EXERCISE INSTRUCTIONS
Return all entries word for word, but drop any images.

Collection entries
***
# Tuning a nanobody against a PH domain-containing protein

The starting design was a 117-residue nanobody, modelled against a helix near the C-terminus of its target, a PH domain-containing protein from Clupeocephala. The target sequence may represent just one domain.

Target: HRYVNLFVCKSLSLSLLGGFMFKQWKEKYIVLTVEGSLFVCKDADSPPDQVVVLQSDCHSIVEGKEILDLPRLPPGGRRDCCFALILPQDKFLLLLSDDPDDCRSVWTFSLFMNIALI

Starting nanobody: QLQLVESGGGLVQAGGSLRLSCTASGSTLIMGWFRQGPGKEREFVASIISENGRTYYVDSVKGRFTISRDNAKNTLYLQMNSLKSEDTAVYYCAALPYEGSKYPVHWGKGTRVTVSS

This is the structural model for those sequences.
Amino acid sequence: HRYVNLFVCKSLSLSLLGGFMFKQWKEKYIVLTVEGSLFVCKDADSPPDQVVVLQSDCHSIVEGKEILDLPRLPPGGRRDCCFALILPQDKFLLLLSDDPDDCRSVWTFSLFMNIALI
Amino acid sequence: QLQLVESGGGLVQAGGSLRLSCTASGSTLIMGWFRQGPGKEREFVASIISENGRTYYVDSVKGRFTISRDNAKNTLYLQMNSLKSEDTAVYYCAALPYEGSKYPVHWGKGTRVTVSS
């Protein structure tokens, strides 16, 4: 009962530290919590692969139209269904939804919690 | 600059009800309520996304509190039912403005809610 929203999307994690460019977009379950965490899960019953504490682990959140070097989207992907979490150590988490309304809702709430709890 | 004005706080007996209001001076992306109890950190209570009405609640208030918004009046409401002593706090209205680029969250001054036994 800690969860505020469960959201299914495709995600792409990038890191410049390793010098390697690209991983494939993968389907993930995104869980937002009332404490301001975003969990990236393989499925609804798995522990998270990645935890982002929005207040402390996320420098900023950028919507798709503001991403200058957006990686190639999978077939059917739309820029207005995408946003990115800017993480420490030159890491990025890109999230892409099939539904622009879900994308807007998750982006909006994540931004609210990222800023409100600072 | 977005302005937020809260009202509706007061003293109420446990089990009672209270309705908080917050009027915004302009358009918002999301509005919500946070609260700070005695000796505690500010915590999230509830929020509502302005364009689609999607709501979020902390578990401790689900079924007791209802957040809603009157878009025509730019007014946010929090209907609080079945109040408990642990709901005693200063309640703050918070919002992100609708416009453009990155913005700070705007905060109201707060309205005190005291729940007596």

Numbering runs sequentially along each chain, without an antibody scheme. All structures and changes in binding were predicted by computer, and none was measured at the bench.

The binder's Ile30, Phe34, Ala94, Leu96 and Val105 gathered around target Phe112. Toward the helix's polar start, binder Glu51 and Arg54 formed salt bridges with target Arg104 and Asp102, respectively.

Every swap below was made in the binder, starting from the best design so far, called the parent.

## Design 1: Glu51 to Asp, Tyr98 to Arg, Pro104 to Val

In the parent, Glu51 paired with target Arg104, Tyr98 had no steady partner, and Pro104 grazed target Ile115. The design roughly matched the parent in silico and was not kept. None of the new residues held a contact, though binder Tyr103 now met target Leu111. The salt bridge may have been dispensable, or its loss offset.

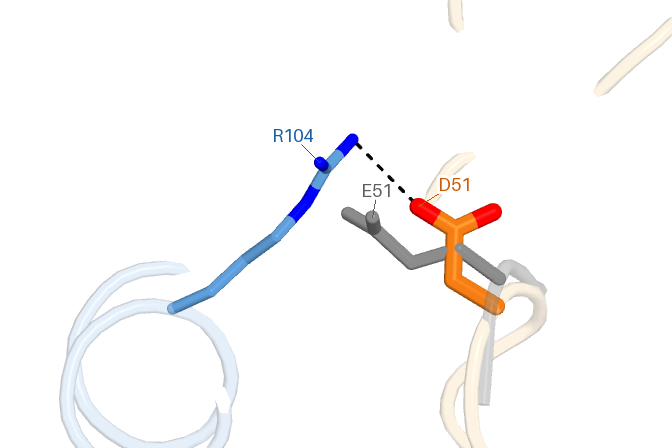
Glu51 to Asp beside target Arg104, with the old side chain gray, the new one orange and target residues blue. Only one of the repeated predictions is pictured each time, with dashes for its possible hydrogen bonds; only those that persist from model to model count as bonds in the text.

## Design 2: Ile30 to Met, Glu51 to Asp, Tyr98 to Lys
***
RESPONSE BELOW
# Tuning a nanobody against a PH domain-containing protein

The starting design was a 117-residue nanobody, modelled against a helix near the C-terminus of its target, a PH domain-containing protein from Clupeocephala. The target sequence may represent just one domain.

Target: HRYVNLFVCKSLSLSLLGGFMFKQWKEKYIVLTVEGSLFVCKDADSPPDQVVVLQSDCHSIVEGKEILDLPRLPPGGRRDCCFALILPQDKFLLLLSDDPDDCRSVWTFSLFMNIALI

Starting nanobody: QLQLVESGGGLVQAGGSLRLSCTASGSTLIMGWFRQGPGKEREFVASIISENGRTYYVDSVKGRFTISRDNAKNTLYLQMNSLKSEDTAVYYCAALPYEGSKYPVHWGKGTRVTVSS

This is the structural model for those sequences.
Amino acid sequence: HRYVNLFVCKSLSLSLLGGFMFKQWKEKYIVLTVEGSLFVCKDADSPPDQVVVLQSDCHSIVEGKEILDLPRLPPGGRRDCCFALILPQDKFLLLLSDDPDDCRSVWTFSLFMNIALI
Amino acid sequence: QLQLVESGGGLVQAGGSLRLSCTASGSTLIMGWFRQGPGKEREFVASIISENGRTYYVDSVKGRFTISRDNAKNTLYLQMNSLKSEDTAVYYCAALPYEGSKYPVHWGKGTRVTVSS
């Protein structure tokens, strides 16, 4: 009962530290919590692969139209269904939804919690 | 600059009800309520996304509190039912403005809610 929203999307994690460019977009379950965490899960019953504490682990959140070097989207992907979490150590988490309304809702709430709890 | 004005706080007996209001001076992306109890950190209570009405609640208030918004009046409401002593706090209205680029969250001054036994 800690969860505020469960959201299914495709995600792409990038890191410049390793010098390697690209991983494939993968389907993930995104869980937002009332404490301001975003969990990236393989499925609804798995522990998270990645935890982002929005207040402390996320420098900023950028919507798709503001991403200058957006990686190639999978077939059917739309820029207005995408946003990115800017993480420490030159890491990025890109999230892409099939539904622009879900994308807007998750982006909006994540931004609210990222800023409100600072 | 977005302005937020809260009202509706007061003293109420446990089990009672209270309705908080917050009027915004302009358009918002999301509005919500946070609260700070005695000796505690500010915590999230509830929020509502302005364009689609999607709501979020902390578990401790689900079924007791209802957040809603009157878009025509730019007014946010929090209907609080079945109040408990642990709901005693200063309640703050918070919002992100609708416009453009990155913005700070705007905060109201707060309205005190005291729940007596």

Numbering runs sequentially along each chain, without an antibody scheme. All structures and changes in binding were predicted by computer, and none was measured at the bench.

The binder's Ile30, Phe34, Ala94, Leu96 and Val105 gathered around target Phe112. Toward the helix's polar start, binder Glu51 and Arg54 formed salt bridges with target Arg104 and Asp102, respectively.

Every swap below was made in the binder, starting from the best design so far, called the parent.

## Design 1: Glu51 to Asp, Tyr98 to Arg, Pro104 to Val

In the parent, Glu51 paired with target Arg104, Tyr98 had no steady partner, and Pro104 grazed target Ile115. The design roughly matched the parent in silico and was not kept. None of the new residues held a contact, though binder Tyr103 now met target Leu111. The salt bridge may have been dispensable, or its loss offset.

Glu51 to Asp beside target Arg104, with the old side chain gray, the new one orange and target residues blue. Only one of the repeated predictions is pictured each time, with dashes for its possible hydrogen bonds; only those that persist from model to model count as bonds in the text.

## Design 2: Ile30 to Met, Glu51 to Asp, Tyr98 to Lys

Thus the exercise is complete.